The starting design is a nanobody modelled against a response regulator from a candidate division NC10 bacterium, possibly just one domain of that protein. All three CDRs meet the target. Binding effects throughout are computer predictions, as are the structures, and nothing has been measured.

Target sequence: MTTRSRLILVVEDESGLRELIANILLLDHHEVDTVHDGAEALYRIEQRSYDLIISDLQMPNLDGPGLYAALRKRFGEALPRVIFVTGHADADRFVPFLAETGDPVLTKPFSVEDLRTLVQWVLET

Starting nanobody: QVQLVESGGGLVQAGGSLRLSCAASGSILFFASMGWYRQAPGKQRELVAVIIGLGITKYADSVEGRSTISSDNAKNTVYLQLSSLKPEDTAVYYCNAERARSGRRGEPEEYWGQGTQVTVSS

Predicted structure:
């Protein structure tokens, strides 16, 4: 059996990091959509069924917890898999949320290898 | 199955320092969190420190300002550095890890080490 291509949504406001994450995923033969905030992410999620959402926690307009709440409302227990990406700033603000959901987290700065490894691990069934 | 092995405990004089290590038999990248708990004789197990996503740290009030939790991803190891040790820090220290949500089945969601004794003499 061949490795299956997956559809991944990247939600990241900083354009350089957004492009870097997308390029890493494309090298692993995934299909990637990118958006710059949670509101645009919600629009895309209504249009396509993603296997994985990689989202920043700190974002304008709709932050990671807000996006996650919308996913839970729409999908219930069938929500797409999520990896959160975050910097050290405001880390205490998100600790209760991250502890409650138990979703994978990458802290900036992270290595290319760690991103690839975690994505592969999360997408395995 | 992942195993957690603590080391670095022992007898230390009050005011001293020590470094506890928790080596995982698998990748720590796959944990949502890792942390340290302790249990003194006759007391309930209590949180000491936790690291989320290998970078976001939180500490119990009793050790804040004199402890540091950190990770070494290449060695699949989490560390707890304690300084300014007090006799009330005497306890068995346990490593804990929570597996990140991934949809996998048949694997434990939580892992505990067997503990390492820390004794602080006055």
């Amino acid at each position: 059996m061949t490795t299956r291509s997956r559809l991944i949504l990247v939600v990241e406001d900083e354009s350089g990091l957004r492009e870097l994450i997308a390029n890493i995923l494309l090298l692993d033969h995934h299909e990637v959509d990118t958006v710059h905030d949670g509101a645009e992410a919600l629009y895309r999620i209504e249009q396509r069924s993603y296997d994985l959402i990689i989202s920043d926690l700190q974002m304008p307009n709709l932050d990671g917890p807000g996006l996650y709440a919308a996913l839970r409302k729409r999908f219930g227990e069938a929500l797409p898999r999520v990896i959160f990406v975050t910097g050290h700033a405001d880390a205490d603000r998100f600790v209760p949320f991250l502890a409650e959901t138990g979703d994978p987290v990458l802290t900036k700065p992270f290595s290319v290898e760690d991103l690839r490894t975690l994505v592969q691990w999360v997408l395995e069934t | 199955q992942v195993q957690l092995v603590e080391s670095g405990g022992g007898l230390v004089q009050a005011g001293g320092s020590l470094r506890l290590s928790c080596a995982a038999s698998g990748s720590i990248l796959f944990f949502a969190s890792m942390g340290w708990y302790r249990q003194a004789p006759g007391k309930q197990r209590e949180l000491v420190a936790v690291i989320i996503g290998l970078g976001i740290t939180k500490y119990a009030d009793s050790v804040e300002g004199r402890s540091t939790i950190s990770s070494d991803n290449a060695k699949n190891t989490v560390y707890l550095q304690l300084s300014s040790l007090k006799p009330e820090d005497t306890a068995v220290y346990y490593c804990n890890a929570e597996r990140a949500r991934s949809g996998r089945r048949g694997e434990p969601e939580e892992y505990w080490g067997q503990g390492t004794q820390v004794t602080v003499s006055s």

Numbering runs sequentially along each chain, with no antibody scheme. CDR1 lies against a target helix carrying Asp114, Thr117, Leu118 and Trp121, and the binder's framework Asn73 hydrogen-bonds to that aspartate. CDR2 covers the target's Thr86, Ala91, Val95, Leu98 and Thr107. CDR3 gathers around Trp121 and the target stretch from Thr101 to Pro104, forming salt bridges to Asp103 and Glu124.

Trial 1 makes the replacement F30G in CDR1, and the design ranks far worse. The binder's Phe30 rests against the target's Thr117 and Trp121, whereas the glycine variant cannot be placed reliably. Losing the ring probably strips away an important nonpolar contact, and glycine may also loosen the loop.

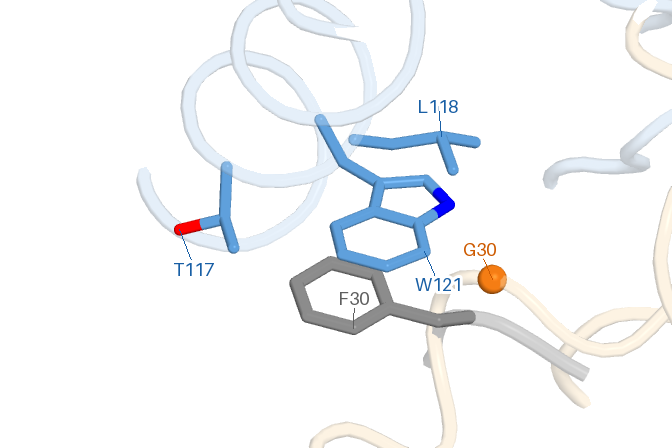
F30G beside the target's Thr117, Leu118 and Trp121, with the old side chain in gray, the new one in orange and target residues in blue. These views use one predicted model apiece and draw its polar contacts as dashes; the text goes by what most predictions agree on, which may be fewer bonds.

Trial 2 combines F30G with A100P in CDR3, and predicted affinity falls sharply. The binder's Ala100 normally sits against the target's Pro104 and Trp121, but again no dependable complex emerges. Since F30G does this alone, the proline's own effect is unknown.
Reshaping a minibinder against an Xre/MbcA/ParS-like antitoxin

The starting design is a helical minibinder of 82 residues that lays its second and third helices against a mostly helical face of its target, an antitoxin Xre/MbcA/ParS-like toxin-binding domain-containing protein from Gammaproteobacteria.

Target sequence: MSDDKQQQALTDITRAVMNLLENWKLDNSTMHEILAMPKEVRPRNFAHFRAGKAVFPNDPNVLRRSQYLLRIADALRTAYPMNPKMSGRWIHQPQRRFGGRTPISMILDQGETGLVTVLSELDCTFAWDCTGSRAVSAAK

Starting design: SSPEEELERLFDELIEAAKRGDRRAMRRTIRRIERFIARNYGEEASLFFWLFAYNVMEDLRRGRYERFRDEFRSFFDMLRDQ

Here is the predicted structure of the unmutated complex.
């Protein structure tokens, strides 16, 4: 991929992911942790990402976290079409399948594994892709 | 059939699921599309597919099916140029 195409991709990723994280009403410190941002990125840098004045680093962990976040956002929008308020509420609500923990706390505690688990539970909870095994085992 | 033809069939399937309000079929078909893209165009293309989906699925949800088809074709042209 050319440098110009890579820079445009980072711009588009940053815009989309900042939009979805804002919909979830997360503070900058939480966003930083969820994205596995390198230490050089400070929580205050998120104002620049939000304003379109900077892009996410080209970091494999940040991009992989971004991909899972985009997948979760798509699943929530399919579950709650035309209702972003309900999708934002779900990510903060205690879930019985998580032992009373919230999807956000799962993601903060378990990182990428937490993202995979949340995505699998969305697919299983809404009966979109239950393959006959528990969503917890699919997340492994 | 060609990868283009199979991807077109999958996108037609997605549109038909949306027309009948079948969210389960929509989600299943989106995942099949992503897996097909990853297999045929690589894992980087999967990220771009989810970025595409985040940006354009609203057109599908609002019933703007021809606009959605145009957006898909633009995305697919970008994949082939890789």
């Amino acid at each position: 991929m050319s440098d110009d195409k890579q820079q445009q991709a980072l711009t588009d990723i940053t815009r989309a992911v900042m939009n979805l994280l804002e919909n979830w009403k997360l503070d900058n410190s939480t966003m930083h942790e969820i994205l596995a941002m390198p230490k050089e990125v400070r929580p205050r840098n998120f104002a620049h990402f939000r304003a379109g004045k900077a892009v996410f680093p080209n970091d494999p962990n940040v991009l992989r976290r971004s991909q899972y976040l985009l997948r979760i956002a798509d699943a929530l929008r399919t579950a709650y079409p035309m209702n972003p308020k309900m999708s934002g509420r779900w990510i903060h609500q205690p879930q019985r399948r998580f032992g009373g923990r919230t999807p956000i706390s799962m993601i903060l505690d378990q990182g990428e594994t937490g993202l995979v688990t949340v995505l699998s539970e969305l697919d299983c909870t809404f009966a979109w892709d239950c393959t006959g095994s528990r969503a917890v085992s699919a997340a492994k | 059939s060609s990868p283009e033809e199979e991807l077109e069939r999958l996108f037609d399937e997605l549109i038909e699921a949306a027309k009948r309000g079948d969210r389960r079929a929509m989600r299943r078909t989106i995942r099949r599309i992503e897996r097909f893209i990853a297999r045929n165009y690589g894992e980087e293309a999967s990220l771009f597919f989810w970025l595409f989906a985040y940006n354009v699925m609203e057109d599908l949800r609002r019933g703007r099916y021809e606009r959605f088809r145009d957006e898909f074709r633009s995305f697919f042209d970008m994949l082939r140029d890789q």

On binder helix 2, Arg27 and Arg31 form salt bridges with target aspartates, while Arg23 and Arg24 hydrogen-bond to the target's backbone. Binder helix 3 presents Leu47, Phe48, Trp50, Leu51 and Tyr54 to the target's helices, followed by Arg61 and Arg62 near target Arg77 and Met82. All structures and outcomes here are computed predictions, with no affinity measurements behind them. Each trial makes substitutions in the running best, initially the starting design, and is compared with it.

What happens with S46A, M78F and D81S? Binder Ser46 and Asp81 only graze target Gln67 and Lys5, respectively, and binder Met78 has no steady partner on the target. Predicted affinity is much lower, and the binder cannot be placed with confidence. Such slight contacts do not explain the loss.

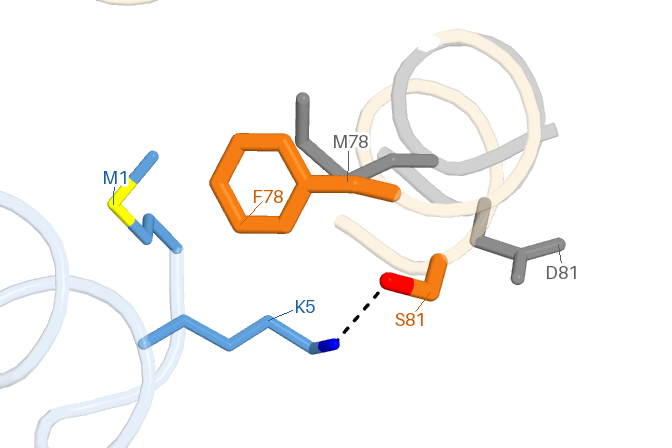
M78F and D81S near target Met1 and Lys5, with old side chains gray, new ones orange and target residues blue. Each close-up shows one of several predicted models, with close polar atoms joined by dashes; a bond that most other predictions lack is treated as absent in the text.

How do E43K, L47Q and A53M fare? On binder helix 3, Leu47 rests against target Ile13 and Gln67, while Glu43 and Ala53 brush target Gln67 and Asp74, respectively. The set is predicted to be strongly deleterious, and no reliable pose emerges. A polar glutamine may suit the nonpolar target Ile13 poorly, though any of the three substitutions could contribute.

....................

_DIRECTIONS:_ Gather each line in the entries above where the string "antitoxin" is found.

_EXERCISE RESPONSE:_
Reshaping a minibinder against an Xre/MbcA/ParS-like antitoxin
The starting design is a helical minibinder of 82 residues that lays its second and third helices against a mostly helical face of its target, an antitoxin Xre/MbcA/ParS-like toxin-binding domain-containing protein from Gammaproteobacteria.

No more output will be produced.